Reduced graphene oxide and Fe2(MoO4)3 composite for sodium-ion batteries cathode with improved performance

• Fe2(MoO4)3@reduced graphene oxide composite have been synthesized by hydrothermal method.
• The obtained materials reveal large discharge capacity, outstanding rate performance and good stability.
• The enhancement mechanism was explored.

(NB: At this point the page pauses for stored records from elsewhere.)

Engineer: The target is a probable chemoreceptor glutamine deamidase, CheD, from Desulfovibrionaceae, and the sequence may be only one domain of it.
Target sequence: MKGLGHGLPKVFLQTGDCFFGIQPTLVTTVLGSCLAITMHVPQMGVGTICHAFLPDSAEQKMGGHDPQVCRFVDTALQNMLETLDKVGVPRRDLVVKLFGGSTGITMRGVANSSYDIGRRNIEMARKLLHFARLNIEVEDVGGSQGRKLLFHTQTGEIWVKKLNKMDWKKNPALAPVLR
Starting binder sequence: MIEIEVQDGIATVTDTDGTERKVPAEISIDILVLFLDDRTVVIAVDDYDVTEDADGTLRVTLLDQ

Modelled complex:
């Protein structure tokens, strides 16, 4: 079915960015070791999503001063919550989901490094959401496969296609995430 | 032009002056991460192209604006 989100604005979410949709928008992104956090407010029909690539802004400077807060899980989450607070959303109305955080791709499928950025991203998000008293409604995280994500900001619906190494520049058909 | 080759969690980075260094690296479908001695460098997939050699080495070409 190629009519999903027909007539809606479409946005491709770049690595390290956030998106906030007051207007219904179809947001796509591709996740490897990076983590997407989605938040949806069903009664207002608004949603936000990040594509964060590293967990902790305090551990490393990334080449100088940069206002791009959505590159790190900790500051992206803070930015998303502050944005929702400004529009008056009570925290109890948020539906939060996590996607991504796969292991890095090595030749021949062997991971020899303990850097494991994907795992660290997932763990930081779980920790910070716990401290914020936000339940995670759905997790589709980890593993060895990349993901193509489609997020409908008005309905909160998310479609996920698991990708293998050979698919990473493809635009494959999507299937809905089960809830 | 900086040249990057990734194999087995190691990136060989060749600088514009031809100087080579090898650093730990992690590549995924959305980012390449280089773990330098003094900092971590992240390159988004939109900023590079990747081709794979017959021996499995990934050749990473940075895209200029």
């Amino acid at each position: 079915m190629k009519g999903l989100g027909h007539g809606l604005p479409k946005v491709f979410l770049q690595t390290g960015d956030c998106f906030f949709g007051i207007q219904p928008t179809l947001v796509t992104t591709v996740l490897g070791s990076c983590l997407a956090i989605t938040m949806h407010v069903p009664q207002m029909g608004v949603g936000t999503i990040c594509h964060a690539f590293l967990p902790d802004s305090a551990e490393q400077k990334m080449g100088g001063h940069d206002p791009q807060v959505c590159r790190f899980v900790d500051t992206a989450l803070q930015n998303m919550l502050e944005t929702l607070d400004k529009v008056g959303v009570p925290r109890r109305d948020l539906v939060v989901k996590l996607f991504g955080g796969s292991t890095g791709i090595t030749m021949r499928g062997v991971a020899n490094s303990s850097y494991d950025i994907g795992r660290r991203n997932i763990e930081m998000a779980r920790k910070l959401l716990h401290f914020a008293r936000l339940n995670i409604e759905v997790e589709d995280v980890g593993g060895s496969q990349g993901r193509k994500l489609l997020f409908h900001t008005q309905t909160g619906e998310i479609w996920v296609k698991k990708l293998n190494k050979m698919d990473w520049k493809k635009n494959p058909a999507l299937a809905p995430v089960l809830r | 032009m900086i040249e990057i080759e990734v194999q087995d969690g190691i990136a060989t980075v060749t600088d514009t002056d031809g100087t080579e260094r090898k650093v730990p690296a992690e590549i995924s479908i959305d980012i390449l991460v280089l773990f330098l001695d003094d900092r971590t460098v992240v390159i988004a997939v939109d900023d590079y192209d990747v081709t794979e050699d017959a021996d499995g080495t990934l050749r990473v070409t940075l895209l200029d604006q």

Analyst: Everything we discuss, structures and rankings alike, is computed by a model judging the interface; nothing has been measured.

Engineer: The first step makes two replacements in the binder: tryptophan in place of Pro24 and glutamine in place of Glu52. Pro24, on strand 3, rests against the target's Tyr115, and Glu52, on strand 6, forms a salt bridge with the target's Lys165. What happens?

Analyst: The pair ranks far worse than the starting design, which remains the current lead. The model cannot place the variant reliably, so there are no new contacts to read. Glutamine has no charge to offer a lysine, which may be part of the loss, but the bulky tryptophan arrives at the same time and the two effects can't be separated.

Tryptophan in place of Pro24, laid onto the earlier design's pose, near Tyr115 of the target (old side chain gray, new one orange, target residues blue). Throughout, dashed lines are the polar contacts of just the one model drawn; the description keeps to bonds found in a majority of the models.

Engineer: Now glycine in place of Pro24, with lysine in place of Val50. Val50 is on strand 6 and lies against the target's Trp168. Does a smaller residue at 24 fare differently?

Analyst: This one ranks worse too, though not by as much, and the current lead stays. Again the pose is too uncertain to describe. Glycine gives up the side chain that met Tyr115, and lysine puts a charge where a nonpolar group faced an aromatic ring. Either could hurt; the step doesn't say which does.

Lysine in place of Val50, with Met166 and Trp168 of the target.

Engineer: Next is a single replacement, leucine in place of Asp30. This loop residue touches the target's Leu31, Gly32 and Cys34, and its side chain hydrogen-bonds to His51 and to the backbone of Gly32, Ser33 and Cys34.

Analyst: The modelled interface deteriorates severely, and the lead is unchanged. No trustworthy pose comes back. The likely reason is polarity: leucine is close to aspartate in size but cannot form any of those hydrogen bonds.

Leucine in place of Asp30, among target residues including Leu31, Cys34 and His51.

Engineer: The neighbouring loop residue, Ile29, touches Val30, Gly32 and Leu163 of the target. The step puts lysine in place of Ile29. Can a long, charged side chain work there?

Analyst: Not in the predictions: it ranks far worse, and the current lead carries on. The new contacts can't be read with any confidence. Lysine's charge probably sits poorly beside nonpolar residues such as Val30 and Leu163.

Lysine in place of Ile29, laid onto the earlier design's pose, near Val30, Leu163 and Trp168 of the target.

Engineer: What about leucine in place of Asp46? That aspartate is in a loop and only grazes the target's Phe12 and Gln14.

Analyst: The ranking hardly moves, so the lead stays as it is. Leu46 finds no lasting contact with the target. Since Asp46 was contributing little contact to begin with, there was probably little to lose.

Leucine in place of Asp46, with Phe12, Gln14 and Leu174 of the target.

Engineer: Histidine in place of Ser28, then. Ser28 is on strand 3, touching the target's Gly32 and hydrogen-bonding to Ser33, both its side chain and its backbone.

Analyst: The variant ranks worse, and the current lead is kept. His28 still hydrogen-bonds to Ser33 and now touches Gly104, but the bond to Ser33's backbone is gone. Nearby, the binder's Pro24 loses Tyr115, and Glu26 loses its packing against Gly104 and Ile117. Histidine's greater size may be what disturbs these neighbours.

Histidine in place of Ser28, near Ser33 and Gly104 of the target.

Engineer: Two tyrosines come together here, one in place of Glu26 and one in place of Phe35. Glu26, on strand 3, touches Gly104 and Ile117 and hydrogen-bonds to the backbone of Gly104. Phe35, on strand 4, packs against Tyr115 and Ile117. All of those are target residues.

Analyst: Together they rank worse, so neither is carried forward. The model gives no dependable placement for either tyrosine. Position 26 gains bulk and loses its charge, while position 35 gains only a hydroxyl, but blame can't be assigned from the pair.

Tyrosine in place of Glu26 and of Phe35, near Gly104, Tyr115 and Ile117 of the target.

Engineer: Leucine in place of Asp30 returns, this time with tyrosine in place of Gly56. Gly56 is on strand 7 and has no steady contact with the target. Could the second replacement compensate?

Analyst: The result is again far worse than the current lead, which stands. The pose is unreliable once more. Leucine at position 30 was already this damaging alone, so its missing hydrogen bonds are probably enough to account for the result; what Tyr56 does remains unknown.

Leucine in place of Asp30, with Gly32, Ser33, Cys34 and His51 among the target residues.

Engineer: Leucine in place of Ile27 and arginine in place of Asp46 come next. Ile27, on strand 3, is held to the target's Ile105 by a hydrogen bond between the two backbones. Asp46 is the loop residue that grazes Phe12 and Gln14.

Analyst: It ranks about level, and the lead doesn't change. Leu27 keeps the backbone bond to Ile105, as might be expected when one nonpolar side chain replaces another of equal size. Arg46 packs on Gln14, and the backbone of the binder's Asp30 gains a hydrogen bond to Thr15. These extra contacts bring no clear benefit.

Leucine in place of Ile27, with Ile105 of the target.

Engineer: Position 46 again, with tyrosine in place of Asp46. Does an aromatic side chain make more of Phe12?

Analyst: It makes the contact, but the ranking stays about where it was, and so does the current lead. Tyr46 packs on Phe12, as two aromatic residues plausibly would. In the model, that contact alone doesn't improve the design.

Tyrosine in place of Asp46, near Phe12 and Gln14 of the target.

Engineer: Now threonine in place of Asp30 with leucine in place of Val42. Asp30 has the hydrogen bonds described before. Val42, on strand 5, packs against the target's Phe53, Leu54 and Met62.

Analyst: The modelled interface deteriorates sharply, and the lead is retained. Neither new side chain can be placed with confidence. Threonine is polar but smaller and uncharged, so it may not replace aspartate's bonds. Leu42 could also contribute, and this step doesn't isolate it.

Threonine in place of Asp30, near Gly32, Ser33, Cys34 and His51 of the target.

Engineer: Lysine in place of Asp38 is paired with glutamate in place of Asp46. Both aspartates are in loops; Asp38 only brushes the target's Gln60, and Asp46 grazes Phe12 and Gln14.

Fe2(MoO4)3@reduced graphene oxide (FMO@rGO) composite have been synthesized by precipitation-hydrothermal method. Herein, the graphene oxide in the present synthesis acts not only as baffles between particle and particle that helps to prevent the increase of particle size, but also as conductive networks after hydrothermal treatment, providing high electronic conductivity between particle and particle. The special surface area of the as-prepared materials significantly increases from 19.738 m2 g−1 (FMO) to 51.401 m2 g−1 (FMO@rGO), which undoubtedly provide more interface area between the active materials and the electrolyte. As a cathode material for sodium-ion batteries, the FMO@rGO composite delivers high discharge capacity at 0.5 C, which is comparable to theoretical capacity and literatures, and impressive rate performance. As the current density is at 5 C, for the first time, the initial specific capacity of FMO@rGO composite is about 68.2 mAh g−1, and it remains 56.5 mAh g−1 after 100 cycles, of which the excellent electrochemical performance is mainly attributed to good conductivity, high specific surface area and significantly enhanced diffusion coefficient.